Record extracts:
= Beginning of Section =

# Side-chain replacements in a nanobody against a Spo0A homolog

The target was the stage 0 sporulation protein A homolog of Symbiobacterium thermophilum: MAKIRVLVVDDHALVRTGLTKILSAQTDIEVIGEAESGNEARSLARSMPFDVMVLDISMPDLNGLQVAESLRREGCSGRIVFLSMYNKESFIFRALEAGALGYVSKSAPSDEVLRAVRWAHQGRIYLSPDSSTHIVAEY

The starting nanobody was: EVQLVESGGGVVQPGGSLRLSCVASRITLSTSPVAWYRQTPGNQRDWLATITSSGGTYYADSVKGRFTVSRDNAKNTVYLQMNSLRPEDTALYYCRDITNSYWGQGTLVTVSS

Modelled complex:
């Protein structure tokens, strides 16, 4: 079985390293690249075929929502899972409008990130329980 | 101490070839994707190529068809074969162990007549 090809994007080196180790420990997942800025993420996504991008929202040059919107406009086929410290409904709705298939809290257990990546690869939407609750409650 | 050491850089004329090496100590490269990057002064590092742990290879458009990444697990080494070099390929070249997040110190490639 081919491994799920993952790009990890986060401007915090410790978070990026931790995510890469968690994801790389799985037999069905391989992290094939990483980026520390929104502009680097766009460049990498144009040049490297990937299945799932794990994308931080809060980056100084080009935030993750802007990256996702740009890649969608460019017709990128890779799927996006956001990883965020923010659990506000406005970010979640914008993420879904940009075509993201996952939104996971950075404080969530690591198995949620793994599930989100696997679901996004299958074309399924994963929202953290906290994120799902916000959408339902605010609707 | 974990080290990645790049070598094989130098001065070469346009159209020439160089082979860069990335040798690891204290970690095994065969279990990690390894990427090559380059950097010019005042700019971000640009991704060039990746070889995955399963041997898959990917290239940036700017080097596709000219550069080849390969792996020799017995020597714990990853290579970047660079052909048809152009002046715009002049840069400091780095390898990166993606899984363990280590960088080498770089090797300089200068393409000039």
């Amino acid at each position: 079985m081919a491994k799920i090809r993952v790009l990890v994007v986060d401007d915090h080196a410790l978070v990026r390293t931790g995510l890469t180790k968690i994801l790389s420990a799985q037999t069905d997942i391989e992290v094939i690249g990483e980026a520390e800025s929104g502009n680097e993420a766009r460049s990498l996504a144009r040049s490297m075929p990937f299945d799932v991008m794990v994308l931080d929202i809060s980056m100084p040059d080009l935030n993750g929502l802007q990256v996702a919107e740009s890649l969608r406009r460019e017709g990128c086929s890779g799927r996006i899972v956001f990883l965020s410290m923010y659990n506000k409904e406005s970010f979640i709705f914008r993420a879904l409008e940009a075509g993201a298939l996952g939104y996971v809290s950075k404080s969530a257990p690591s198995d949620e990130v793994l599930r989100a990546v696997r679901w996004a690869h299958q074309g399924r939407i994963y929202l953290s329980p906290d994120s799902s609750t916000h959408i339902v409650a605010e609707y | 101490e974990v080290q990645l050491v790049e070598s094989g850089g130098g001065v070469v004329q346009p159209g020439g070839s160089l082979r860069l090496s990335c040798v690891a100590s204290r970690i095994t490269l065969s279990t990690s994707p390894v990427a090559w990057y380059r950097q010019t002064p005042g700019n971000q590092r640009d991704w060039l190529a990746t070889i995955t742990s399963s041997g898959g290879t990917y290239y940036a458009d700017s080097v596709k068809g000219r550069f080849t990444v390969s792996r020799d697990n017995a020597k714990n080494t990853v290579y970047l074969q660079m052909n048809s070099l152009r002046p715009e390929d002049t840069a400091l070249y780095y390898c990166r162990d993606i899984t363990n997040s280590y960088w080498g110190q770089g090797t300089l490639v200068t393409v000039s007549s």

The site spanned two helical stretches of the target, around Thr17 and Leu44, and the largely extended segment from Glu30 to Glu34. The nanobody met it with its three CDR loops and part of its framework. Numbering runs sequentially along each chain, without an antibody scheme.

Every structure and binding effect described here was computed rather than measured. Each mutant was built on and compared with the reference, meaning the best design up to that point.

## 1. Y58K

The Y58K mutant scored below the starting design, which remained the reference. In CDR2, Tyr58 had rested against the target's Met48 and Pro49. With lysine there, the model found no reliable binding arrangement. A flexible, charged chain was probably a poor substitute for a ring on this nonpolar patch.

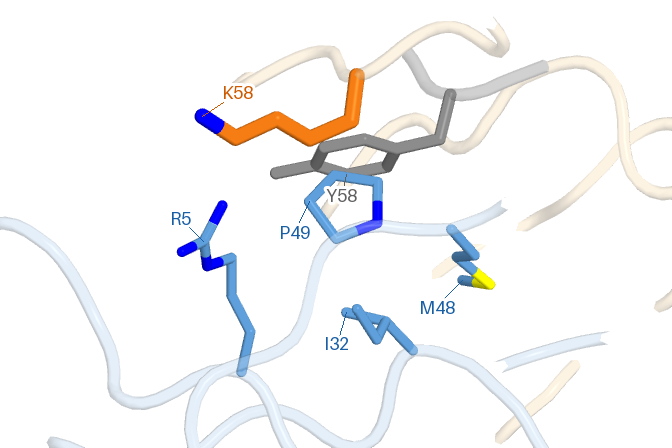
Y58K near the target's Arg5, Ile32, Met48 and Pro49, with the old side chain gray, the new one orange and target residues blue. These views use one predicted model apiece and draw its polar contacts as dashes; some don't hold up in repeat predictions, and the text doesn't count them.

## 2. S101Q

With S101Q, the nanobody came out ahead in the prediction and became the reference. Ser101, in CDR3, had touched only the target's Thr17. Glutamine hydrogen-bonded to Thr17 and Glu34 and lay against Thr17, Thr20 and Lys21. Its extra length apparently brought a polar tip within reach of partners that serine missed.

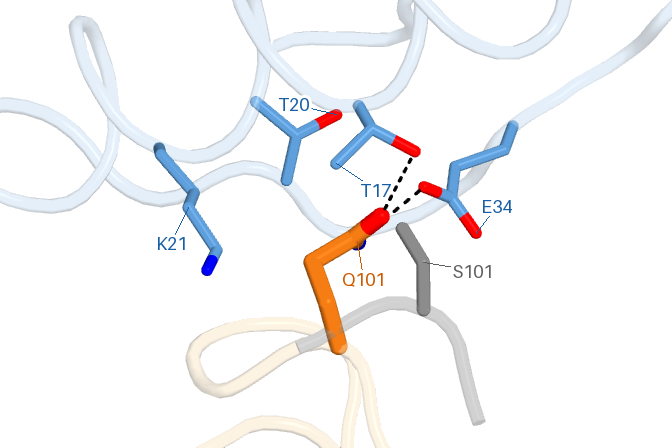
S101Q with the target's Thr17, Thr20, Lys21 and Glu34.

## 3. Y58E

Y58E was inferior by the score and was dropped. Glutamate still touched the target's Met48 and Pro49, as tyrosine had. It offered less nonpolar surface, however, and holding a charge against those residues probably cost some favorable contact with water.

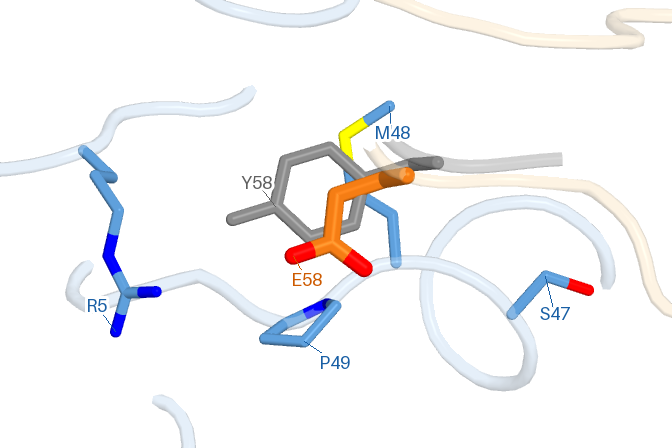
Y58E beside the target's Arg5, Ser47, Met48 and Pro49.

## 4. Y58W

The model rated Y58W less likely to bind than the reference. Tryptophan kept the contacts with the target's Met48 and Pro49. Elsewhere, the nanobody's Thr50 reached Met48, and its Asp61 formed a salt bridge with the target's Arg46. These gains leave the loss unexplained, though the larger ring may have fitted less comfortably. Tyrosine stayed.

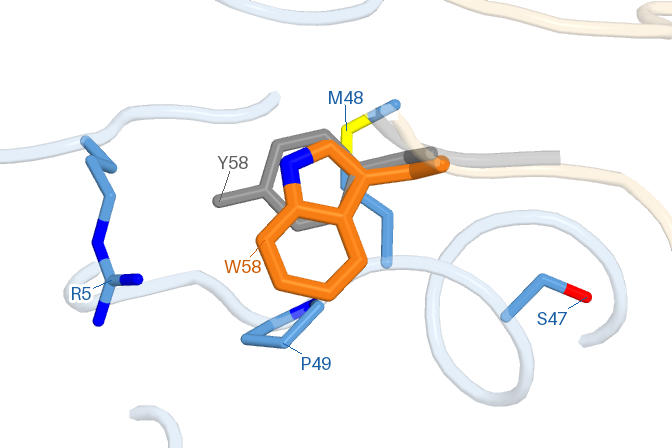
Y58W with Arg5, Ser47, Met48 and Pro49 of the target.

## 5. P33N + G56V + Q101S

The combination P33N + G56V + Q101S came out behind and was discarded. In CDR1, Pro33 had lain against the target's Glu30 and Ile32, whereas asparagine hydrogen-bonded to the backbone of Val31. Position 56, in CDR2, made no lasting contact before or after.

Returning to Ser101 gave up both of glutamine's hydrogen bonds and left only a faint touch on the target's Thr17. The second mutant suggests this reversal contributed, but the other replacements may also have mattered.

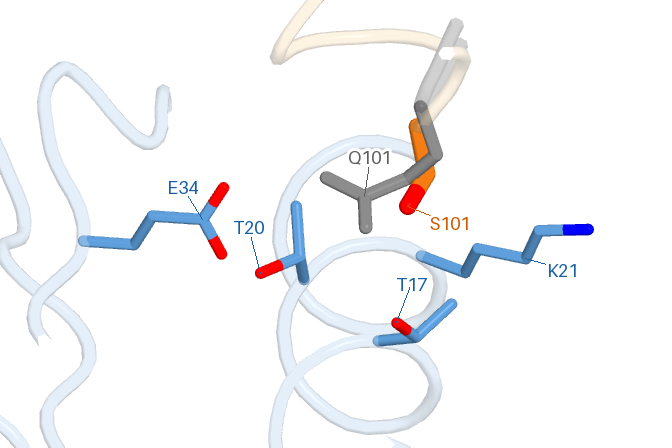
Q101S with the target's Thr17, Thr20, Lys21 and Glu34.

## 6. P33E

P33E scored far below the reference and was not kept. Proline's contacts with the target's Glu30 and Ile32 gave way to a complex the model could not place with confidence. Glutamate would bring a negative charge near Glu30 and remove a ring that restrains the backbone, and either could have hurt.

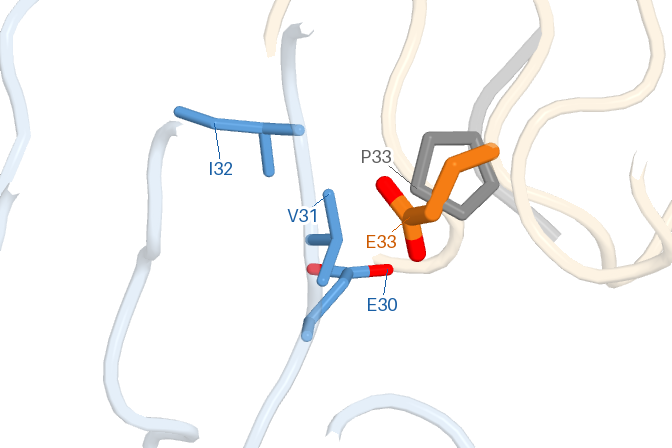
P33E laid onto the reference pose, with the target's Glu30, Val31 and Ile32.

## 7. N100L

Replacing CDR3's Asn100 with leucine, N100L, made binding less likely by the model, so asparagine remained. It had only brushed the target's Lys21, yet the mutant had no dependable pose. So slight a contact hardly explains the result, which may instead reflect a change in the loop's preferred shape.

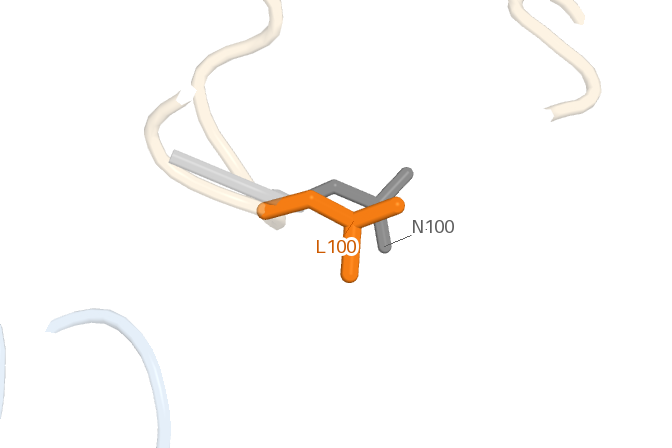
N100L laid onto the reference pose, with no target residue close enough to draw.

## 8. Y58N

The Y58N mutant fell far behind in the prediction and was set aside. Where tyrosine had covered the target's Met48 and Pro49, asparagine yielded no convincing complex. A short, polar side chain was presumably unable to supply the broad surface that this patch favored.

= End of Section =

Try it:
Repeat the data in full and exactly. Omit pictures.

Answer for this exercise:
# Side-chain replacements in a nanobody against a Spo0A homolog

The target was the stage 0 sporulation protein A homolog of Symbiobacterium thermophilum: MAKIRVLVVDDHALVRTGLTKILSAQTDIEVIGEAESGNEARSLARSMPFDVMVLDISMPDLNGLQVAESLRREGCSGRIVFLSMYNKESFIFRALEAGALGYVSKSAPSDEVLRAVRWAHQGRIYLSPDSSTHIVAEY

The starting nanobody was: EVQLVESGGGVVQPGGSLRLSCVASRITLSTSPVAWYRQTPGNQRDWLATITSSGGTYYADSVKGRFTVSRDNAKNTVYLQMNSLRPEDTALYYCRDITNSYWGQGTLVTVSS

Modelled complex:
């Protein structure tokens, strides 16, 4: 079985390293690249075929929502899972409008990130329980 | 101490070839994707190529068809074969162990007549 090809994007080196180790420990997942800025993420996504991008929202040059919107406009086929410290409904709705298939809290257990990546690869939407609750409650 | 050491850089004329090496100590490269990057002064590092742990290879458009990444697990080494070099390929070249997040110190490639 081919491994799920993952790009990890986060401007915090410790978070990026931790995510890469968690994801790389799985037999069905391989992290094939990483980026520390929104502009680097766009460049990498144009040049490297990937299945799932794990994308931080809060980056100084080009935030993750802007990256996702740009890649969608460019017709990128890779799927996006956001990883965020923010659990506000406005970010979640914008993420879904940009075509993201996952939104996971950075404080969530690591198995949620793994599930989100696997679901996004299958074309399924994963929202953290906290994120799902916000959408339902605010609707 | 974990080290990645790049070598094989130098001065070469346009159209020439160089082979860069990335040798690891204290970690095994065969279990990690390894990427090559380059950097010019005042700019971000640009991704060039990746070889995955399963041997898959990917290239940036700017080097596709000219550069080849390969792996020799017995020597714990990853290579970047660079052909048809152009002046715009002049840069400091780095390898990166993606899984363990280590960088080498770089090797300089200068393409000039």
């Amino acid at each position: 079985m081919a491994k799920i090809r993952v790009l990890v994007v986060d401007d915090h080196a410790l978070v990026r390293t931790g995510l890469t180790k968690i994801l790389s420990a799985q037999t069905d997942i391989e992290v094939i690249g990483e980026a520390e800025s929104g502009n680097e993420a766009r460049s990498l996504a144009r040049s490297m075929p990937f299945d799932v991008m794990v994308l931080d929202i809060s980056m100084p040059d080009l935030n993750g929502l802007q990256v996702a919107e740009s890649l969608r406009r460019e017709g990128c086929s890779g799927r996006i899972v956001f990883l965020s410290m923010y659990n506000k409904e406005s970010f979640i709705f914008r993420a879904l409008e940009a075509g993201a298939l996952g939104y996971v809290s950075k404080s969530a257990p690591s198995d949620e990130v793994l599930r989100a990546v696997r679901w996004a690869h299958q074309g399924r939407i994963y929202l953290s329980p906290d994120s799902s609750t916000h959408i339902v409650a605010e609707y | 101490e974990v080290q990645l050491v790049e070598s094989g850089g130098g001065v070469v004329q346009p159209g020439g070839s160089l082979r860069l090496s990335c040798v690891a100590s204290r970690i095994t490269l065969s279990t990690s994707p390894v990427a090559w990057y380059r950097q010019t002064p005042g700019n971000q590092r640009d991704w060039l190529a990746t070889i995955t742990s399963s041997g898959g290879t990917y290239y940036a458009d700017s080097v596709k068809g000219r550069f080849t990444v390969s792996r020799d697990n017995a020597k714990n080494t990853v290579y970047l074969q660079m052909n048809s070099l152009r002046p715009e390929d002049t840069a400091l070249y780095y390898c990166r162990d993606i899984t363990n997040s280590y960088w080498g110190q770089g090797t300089l490639v200068t393409v000039s007549s």

The site spanned two helical stretches of the target, around Thr17 and Leu44, and the largely extended segment from Glu30 to Glu34. The nanobody met it with its three CDR loops and part of its framework. Numbering runs sequentially along each chain, without an antibody scheme.

Every structure and binding effect described here was computed rather than measured. Each mutant was built on and compared with the reference, meaning the best design up to that point.

## 1. Y58K

The Y58K mutant scored below the starting design, which remained the reference. In CDR2, Tyr58 had rested against the target's Met48 and Pro49. With lysine there, the model found no reliable binding arrangement. A flexible, charged chain was probably a poor substitute for a ring on this nonpolar patch.

Y58K near the target's Arg5, Ile32, Met48 and Pro49, with the old side chain gray, the new one orange and target residues blue. These views use one predicted model apiece and draw its polar contacts as dashes; some don't hold up in repeat predictions, and the text doesn't count them.

## 2. S101Q

With S101Q, the nanobody came out ahead in the prediction and became the reference. Ser101, in CDR3, had touched only the target's Thr17. Glutamine hydrogen-bonded to Thr17 and Glu34 and lay against Thr17, Thr20 and Lys21. Its extra length apparently brought a polar tip within reach of partners that serine missed.

S101Q with the target's Thr17, Thr20, Lys21 and Glu34.

## 3. Y58E

Y58E was inferior by the score and was dropped. Glutamate still touched the target's Met48 and Pro49, as tyrosine had. It offered less nonpolar surface, however, and holding a charge against those residues probably cost some favorable contact with water.

Y58E beside the target's Arg5, Ser47, Met48 and Pro49.

## 4. Y58W

The model rated Y58W less likely to bind than the reference. Tryptophan kept the contacts with the target's Met48 and Pro49. Elsewhere, the nanobody's Thr50 reached Met48, and its Asp61 formed a salt bridge with the target's Arg46. These gains leave the loss unexplained, though the larger ring may have fitted less comfortably. Tyrosine stayed.

Y58W with Arg5, Ser47, Met48 and Pro49 of the target.

## 5. P33N + G56V + Q101S

The combination P33N + G56V + Q101S came out behind and was discarded. In CDR1, Pro33 had lain against the target's Glu30 and Ile32, whereas asparagine hydrogen-bonded to the backbone of Val31. Position 56, in CDR2, made no lasting contact before or after.

Returning to Ser101 gave up both of glutamine's hydrogen bonds and left only a faint touch on the target's Thr17. The second mutant suggests this reversal contributed, but the other replacements may also have mattered.

Q101S with the target's Thr17, Thr20, Lys21 and Glu34.

## 6. P33E

P33E scored far below the reference and was not kept. Proline's contacts with the target's Glu30 and Ile32 gave way to a complex the model could not place with confidence. Glutamate would bring a negative charge near Glu30 and remove a ring that restrains the backbone, and either could have hurt.

P33E laid onto the reference pose, with the target's Glu30, Val31 and Ile32.

## 7. N100L

Replacing CDR3's Asn100 with leucine, N100L, made binding less likely by the model, so asparagine remained. It had only brushed the target's Lys21, yet the mutant had no dependable pose. So slight a contact hardly explains the result, which may instead reflect a change in the loop's preferred shape.

N100L laid onto the reference pose, with no target residue close enough to draw.

## 8. Y58N

The Y58N mutant fell far behind in the prediction and was set aside. Where tyrosine had covered the target's Met48 and Pro49, asparagine yielded no convincing complex. A short, polar side chain was presumably unable to supply the broad surface that this patch favored.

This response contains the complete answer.